(Data to examine begins)

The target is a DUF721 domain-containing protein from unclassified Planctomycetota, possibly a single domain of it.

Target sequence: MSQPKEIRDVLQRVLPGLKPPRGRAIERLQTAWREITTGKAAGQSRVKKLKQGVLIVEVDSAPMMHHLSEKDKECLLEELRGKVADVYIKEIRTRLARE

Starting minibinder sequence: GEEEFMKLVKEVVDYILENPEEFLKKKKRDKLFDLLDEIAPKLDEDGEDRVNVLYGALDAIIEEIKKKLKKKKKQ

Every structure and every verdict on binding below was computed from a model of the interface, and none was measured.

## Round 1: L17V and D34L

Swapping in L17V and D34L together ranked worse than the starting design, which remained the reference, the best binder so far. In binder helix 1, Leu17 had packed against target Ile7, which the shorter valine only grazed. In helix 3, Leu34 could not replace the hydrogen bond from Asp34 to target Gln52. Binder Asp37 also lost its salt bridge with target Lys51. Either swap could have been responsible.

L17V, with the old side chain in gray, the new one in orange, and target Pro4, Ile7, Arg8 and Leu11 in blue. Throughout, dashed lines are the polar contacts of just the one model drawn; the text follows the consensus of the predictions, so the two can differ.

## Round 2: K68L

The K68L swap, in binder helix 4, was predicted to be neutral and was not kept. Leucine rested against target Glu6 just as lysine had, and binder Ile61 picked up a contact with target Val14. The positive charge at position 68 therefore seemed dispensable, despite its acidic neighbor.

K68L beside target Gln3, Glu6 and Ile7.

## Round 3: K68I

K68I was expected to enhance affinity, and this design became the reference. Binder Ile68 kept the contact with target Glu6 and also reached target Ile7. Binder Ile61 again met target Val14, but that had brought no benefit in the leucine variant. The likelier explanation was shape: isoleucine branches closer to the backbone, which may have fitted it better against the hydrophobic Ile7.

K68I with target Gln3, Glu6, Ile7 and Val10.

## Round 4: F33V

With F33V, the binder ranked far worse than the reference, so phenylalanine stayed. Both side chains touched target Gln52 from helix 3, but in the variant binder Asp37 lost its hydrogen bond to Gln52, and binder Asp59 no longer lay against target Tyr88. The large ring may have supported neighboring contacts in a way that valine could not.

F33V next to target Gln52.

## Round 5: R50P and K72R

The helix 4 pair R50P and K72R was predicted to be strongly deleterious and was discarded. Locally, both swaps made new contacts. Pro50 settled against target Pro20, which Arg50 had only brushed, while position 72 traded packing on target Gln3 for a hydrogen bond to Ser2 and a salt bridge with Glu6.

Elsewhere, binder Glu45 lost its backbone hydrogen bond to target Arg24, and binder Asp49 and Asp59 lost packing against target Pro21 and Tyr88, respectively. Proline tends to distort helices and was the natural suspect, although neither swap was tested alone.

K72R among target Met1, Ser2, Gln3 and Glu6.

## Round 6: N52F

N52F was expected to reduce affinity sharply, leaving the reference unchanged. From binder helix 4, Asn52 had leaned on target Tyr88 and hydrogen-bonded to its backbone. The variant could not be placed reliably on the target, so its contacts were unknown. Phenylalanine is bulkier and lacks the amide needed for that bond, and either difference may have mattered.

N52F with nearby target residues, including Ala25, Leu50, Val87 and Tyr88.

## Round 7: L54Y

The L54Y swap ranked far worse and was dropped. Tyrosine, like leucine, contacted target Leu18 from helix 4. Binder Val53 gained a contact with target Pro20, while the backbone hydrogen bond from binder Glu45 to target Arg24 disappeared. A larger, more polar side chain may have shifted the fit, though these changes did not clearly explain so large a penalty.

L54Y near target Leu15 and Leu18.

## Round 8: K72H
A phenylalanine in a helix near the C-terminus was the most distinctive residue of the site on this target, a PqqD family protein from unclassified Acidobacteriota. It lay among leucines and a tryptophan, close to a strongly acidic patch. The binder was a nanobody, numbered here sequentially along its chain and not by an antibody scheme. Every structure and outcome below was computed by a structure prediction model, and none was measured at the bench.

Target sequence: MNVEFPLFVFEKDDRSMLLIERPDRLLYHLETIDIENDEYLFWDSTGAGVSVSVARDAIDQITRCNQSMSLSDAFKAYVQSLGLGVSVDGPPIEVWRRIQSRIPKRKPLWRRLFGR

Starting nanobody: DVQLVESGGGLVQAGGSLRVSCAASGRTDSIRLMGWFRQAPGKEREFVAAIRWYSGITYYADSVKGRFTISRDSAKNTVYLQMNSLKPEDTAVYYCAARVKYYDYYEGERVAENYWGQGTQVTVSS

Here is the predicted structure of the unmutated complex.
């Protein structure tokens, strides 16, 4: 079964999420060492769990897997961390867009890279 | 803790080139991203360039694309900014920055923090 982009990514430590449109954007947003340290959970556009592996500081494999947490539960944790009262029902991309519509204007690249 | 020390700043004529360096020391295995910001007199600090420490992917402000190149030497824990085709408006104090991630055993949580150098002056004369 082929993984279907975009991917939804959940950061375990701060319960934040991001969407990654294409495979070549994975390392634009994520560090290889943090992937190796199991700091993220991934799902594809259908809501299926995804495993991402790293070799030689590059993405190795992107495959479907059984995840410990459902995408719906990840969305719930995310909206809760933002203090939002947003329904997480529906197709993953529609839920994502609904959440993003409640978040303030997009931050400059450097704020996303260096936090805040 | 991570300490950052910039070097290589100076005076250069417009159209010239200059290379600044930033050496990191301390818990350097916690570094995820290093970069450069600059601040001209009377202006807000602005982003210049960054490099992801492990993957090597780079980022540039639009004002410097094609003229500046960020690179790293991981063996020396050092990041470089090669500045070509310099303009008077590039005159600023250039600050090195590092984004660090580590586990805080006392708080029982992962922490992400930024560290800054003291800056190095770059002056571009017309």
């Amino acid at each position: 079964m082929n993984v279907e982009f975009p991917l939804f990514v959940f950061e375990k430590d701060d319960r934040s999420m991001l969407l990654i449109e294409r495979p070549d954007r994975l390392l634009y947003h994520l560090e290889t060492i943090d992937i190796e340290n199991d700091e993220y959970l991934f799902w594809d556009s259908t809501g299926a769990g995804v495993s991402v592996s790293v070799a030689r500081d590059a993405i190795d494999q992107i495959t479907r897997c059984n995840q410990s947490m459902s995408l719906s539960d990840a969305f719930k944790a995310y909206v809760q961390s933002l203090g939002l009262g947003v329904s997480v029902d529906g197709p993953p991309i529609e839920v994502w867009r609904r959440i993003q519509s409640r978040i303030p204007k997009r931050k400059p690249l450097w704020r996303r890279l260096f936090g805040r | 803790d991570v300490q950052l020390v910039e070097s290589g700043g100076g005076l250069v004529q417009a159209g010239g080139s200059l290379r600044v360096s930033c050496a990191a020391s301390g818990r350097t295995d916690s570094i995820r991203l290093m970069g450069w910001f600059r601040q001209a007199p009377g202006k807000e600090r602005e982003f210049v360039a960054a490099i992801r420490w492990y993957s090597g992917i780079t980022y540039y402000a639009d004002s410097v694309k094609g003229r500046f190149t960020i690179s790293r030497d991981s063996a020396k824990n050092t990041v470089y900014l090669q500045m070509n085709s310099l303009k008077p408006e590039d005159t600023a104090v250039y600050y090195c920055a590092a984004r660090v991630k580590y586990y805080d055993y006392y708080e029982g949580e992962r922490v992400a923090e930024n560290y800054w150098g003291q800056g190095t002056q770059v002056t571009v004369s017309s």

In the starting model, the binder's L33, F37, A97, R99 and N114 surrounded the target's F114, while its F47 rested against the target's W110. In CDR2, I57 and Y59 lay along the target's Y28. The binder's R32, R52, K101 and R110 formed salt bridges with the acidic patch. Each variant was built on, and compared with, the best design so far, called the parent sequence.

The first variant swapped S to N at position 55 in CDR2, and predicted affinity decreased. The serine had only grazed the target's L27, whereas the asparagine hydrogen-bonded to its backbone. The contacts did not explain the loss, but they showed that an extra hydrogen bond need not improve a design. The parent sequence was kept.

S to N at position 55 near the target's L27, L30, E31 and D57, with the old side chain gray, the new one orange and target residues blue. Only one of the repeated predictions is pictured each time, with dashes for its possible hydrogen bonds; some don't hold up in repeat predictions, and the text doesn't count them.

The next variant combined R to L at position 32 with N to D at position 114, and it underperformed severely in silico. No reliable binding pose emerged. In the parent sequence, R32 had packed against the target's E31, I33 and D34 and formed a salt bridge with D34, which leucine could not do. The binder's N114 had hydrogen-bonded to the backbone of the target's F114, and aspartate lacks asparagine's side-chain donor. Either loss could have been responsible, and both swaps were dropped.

(Data to examine ends)

## Work required
What are the lines above, starting at the one with "N52F was expected" and ending at the one with "Here is the"? Give them again exactly, and only them.

## Reply to the exercise
N52F was expected to reduce affinity sharply, leaving the reference unchanged. From binder helix 4, Asn52 had leaned on target Tyr88 and hydrogen-bonded to its backbone. The variant could not be placed reliably on the target, so its contacts were unknown. Phenylalanine is bulkier and lacks the amide needed for that bond, and either difference may have mattered.

N52F with nearby target residues, including Ala25, Leu50, Val87 and Tyr88.

## Round 7: L54Y

The L54Y swap ranked far worse and was dropped. Tyrosine, like leucine, contacted target Leu18 from helix 4. Binder Val53 gained a contact with target Pro20, while the backbone hydrogen bond from binder Glu45 to target Arg24 disappeared. A larger, more polar side chain may have shifted the fit, though these changes did not clearly explain so large a penalty.

L54Y near target Leu15 and Leu18.

## Round 8: K72H
A phenylalanine in a helix near the C-terminus was the most distinctive residue of the site on this target, a PqqD family protein from unclassified Acidobacteriota. It lay among leucines and a tryptophan, close to a strongly acidic patch. The binder was a nanobody, numbered here sequentially along its chain and not by an antibody scheme. Every structure and outcome below was computed by a structure prediction model, and none was measured at the bench.

Target sequence: MNVEFPLFVFEKDDRSMLLIERPDRLLYHLETIDIENDEYLFWDSTGAGVSVSVARDAIDQITRCNQSMSLSDAFKAYVQSLGLGVSVDGPPIEVWRRIQSRIPKRKPLWRRLFGR

Starting nanobody: DVQLVESGGGLVQAGGSLRVSCAASGRTDSIRLMGWFRQAPGKEREFVAAIRWYSGITYYADSVKGRFTISRDSAKNTVYLQMNSLKPEDTAVYYCAARVKYYDYYEGERVAENYWGQGTQVTVSS

Here is the predicted structure of the unmutated complex.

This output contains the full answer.